Kamis, 01 Mei 2008

Mayday...mayday...outsourcing & offshoring

Membicarakan soal perdagangan manusia pikiran kita langsung berasosiasi dengan para pekerja seks komersil yang terpaksa menjalankan profesi tak terhormat itu karena terjebak atau anak-anak yang dijadikan pengemis oleh suatu sindikat tertentu. Namun ada jenis perdagangan manusia yang sama mirisnya tapi tidak terlalu kita sadari yaitu perbudakan model baru yang disebut dengan outsourcing dan offshoring. Seperti yang kita tahu, outsourcing adalah suatu sistem pemindahan tanggung jawab non core business unit dari perusahaan inti ke perusahaan lain di luar perusahaan inti tersebut. Sehingga tenaga kerja itu terikat kontrak kerja kepada perusahaan lain. Sementara offshoring adalah memindahkan proses produksi suatu perusahaan dari suatu negara ke Negara. Biasanya tujuan offshoring adalah negara dunia ketiga dimana upah buruh masih rendah.
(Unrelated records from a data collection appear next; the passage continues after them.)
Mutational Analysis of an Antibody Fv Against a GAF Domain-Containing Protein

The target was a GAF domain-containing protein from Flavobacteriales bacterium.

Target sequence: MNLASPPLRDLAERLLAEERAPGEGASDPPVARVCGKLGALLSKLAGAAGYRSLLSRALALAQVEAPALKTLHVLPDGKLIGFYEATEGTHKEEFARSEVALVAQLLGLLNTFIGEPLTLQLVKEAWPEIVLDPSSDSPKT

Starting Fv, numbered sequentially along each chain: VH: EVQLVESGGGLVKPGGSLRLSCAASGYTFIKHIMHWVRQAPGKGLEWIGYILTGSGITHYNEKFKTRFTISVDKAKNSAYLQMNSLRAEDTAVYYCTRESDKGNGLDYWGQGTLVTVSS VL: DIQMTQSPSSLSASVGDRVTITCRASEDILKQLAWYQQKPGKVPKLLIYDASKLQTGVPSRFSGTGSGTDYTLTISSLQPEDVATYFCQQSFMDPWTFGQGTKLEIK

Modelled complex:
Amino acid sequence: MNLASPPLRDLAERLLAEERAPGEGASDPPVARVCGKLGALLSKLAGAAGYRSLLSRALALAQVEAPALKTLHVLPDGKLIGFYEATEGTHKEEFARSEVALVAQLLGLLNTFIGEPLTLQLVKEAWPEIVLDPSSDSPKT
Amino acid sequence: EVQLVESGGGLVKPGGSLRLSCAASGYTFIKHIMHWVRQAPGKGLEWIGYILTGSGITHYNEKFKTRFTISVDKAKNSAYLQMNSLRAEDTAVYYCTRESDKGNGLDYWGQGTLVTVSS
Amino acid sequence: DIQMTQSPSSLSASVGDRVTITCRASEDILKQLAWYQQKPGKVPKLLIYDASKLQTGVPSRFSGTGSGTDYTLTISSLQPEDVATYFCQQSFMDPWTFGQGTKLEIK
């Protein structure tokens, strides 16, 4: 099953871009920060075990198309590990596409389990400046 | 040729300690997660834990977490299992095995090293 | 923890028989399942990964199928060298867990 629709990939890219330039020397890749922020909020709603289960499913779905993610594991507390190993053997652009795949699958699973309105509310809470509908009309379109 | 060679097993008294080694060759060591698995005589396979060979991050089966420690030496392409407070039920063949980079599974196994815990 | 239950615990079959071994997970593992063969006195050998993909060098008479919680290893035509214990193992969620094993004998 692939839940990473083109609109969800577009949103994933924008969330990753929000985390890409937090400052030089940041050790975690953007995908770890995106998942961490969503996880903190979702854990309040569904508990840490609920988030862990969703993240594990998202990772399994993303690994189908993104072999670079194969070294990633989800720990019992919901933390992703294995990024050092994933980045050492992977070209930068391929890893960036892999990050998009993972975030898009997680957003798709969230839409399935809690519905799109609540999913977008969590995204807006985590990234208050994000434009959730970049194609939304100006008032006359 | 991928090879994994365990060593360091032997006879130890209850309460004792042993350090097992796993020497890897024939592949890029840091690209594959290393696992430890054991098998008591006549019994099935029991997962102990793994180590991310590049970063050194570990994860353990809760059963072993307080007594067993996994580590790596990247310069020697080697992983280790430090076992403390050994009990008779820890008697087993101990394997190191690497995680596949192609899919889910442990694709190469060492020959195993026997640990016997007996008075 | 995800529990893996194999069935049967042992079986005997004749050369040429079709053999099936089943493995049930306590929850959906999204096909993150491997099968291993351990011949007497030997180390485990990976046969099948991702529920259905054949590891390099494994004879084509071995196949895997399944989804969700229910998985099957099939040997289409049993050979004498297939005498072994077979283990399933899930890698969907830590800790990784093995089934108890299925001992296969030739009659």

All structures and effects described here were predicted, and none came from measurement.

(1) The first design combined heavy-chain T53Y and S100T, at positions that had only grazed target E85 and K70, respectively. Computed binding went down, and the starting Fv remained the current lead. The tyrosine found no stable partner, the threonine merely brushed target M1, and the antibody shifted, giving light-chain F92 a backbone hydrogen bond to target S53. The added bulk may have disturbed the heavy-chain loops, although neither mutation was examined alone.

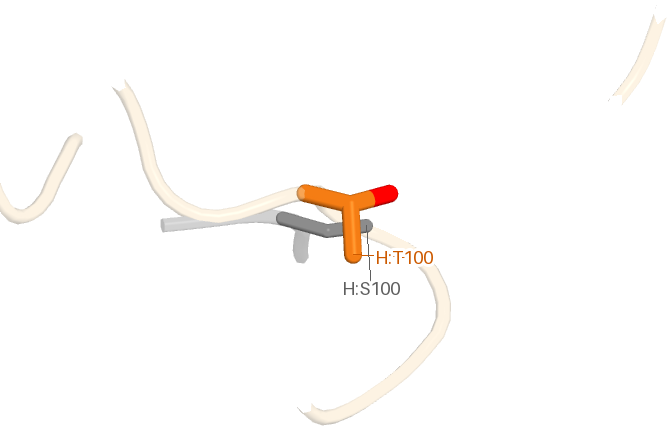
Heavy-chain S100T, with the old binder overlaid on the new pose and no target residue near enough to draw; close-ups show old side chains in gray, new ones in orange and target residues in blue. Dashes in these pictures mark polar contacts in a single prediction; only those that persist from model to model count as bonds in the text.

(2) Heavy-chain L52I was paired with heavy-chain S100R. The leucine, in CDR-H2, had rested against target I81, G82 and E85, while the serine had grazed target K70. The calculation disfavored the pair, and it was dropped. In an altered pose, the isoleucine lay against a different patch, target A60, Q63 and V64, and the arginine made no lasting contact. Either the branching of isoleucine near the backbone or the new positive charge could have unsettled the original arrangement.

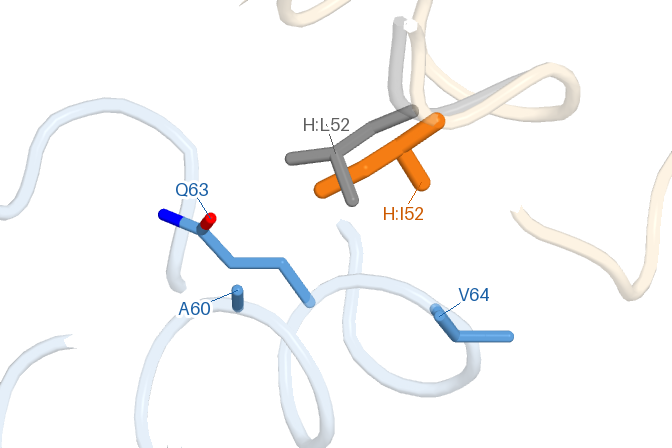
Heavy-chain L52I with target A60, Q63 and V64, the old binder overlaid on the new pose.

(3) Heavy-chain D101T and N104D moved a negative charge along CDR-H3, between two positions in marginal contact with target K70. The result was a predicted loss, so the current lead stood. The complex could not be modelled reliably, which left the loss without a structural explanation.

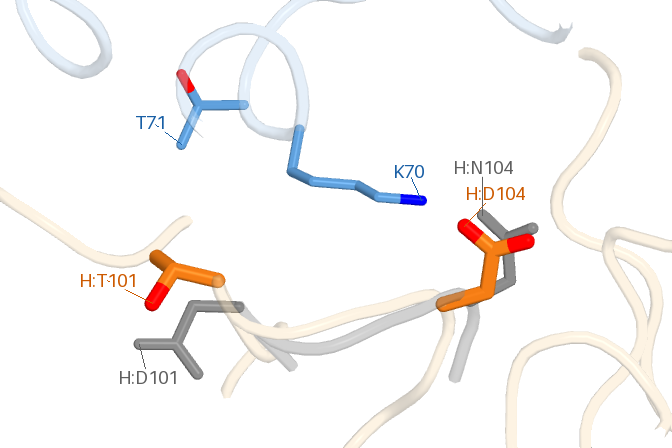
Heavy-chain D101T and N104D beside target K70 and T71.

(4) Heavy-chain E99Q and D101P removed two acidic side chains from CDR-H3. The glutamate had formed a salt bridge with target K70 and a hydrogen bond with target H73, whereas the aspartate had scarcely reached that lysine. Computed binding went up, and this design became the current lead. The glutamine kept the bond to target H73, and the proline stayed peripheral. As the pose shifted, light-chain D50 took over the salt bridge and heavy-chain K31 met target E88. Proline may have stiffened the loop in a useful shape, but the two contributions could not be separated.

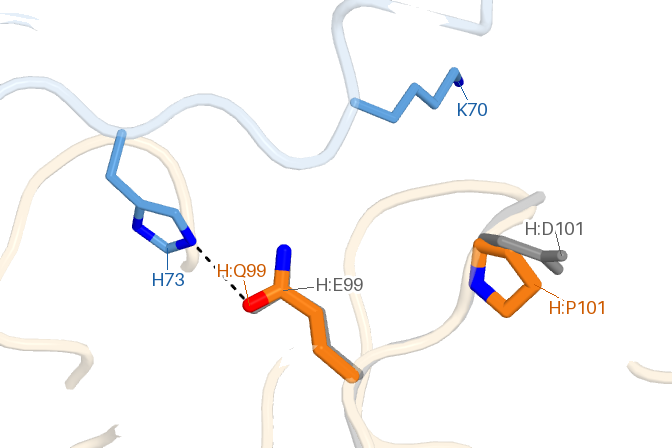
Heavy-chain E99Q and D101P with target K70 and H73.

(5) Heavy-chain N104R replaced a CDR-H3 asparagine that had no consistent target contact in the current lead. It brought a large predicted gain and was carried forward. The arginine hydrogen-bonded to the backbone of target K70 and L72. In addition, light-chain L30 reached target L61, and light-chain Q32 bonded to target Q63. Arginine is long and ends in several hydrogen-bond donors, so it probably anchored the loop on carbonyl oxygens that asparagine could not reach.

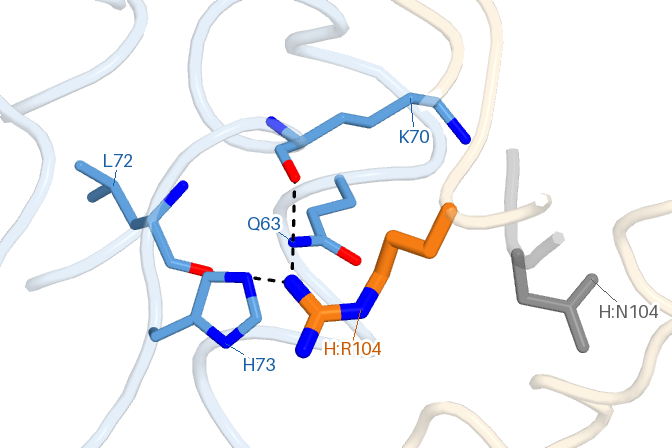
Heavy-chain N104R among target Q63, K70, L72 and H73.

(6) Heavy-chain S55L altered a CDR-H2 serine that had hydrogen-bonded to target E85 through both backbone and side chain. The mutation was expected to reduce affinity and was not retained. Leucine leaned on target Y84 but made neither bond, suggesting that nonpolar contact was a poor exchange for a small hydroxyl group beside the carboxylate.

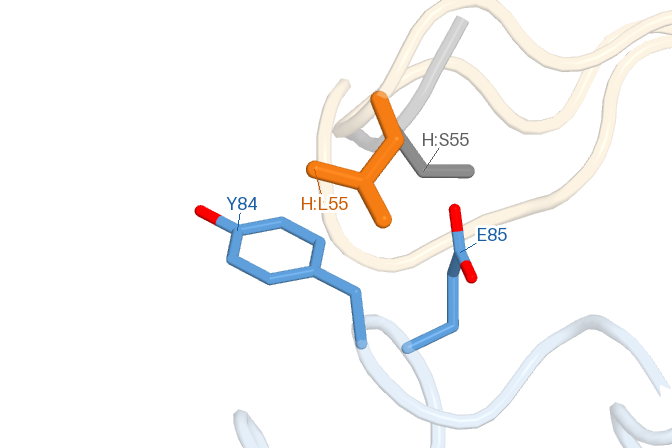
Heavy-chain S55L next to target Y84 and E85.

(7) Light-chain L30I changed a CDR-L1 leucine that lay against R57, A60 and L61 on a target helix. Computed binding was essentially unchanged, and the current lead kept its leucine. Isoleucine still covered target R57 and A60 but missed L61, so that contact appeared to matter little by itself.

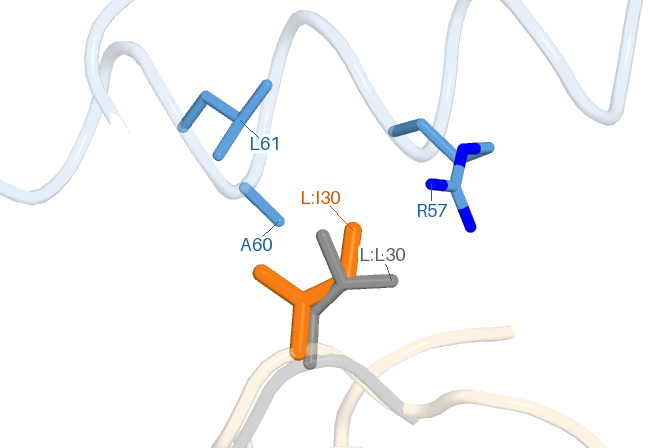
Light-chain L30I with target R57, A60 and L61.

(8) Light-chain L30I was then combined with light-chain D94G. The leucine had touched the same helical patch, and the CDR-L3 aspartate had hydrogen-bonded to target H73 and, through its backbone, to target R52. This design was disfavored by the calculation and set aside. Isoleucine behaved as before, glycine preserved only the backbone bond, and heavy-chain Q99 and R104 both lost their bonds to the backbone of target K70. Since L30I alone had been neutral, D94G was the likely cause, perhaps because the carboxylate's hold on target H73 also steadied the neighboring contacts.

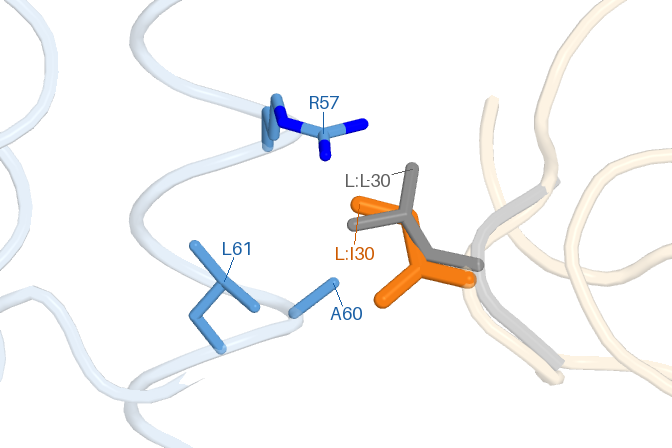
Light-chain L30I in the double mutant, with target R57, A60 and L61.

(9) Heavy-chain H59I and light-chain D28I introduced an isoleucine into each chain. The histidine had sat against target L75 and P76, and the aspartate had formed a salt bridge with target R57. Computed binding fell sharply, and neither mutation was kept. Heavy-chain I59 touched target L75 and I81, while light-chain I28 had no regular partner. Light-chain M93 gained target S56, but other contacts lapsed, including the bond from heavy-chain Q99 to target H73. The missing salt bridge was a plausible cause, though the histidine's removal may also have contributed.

Kedua cara tersebut diatas belakangan ini gencar dilakukan oleh berbagai korporasi besar untuk meningkatkan profit dengan menekan labour cost. Celakanya offshoring ini sering digabungkan dengan outsourcing seperti yang serng terjadi di Indonesia ini. Ada sebuah perusahaan sepatu olahraga terkemuka yang pembuatan sepatunya di lakukan secara offshoring di Indonesia dengan menunjuk sebuah perusahaan lokal untuk pelaksanaannya. Perusahaan Indonesia yang ditunjuk tersebut ternyata juga melakukan system outsourcing dalam perekrutan tenaga kerja. Sungguh sangat tragis nasib para pekerjanya, sudah menjadi pekerja offshoring status merekapun outsourcing pula. Ironisnya sepasang sepatu yang telah diberi merk tersebut dijual di Indonesia dengan harga yang sangat mahal. Bahkan harga sepasang sepatu merk terkenal tersebut lebih mahal daripada gaji sebulan buruhnya.


Buruh memang menjadi pihak yang dirugikan, perusahaan lokalpun tak terlalu untung juga, yang paling untung tentu saja si perusahaan sepatu kapitalis tersebut. Kira-kira setahun yang lalu, si perusahaan sepatu top tersebut menghentikan ordernya dari perusahaan rekanan lokal karena menganggap biaya operasional produksi di Indonesia terlalu tinggi. Namun sebetulnya bisa ditebak maksudnya biaya operasional yang tinggi adalah biaya upah yang tinggi juga sehingga si perusahaan sepatu top tersebut hengkang dari Indonesia dan mencari negara miskin lainnya yang tenaga kerjanya bisa dibayar lebih murah. Perusahaan sepatu lokal tersebut langsung kolaps dan terpaksa harus menghentikan produksinya karena tak ada lagi pesanan sepatu. Korban yang paling merugi tentu saja adalah ribuan buruhnya yang tiba-tiba menjadi pengangguran tanpa pesangon lantaran status mereka sebagai buruh outsourcing.


UMR di daerah Jakarta dan sekitarnya dianggap tinggi oleh para pelaku bisnis neoliberisme sehingga banyak yang dipindahkan ke daerah yang upah buruhnya masih murah. Pembangunan kawasan industri baru di daerah membuat areal pertanian dan perkebunan beralih fungsi. Begitu juga kultur masyarakatnya yang tadinya bertani kini banyak yang beralih jadi buruh karena stigma yang menganggap status sosial buruh lebih tinggi daripada kaum tani.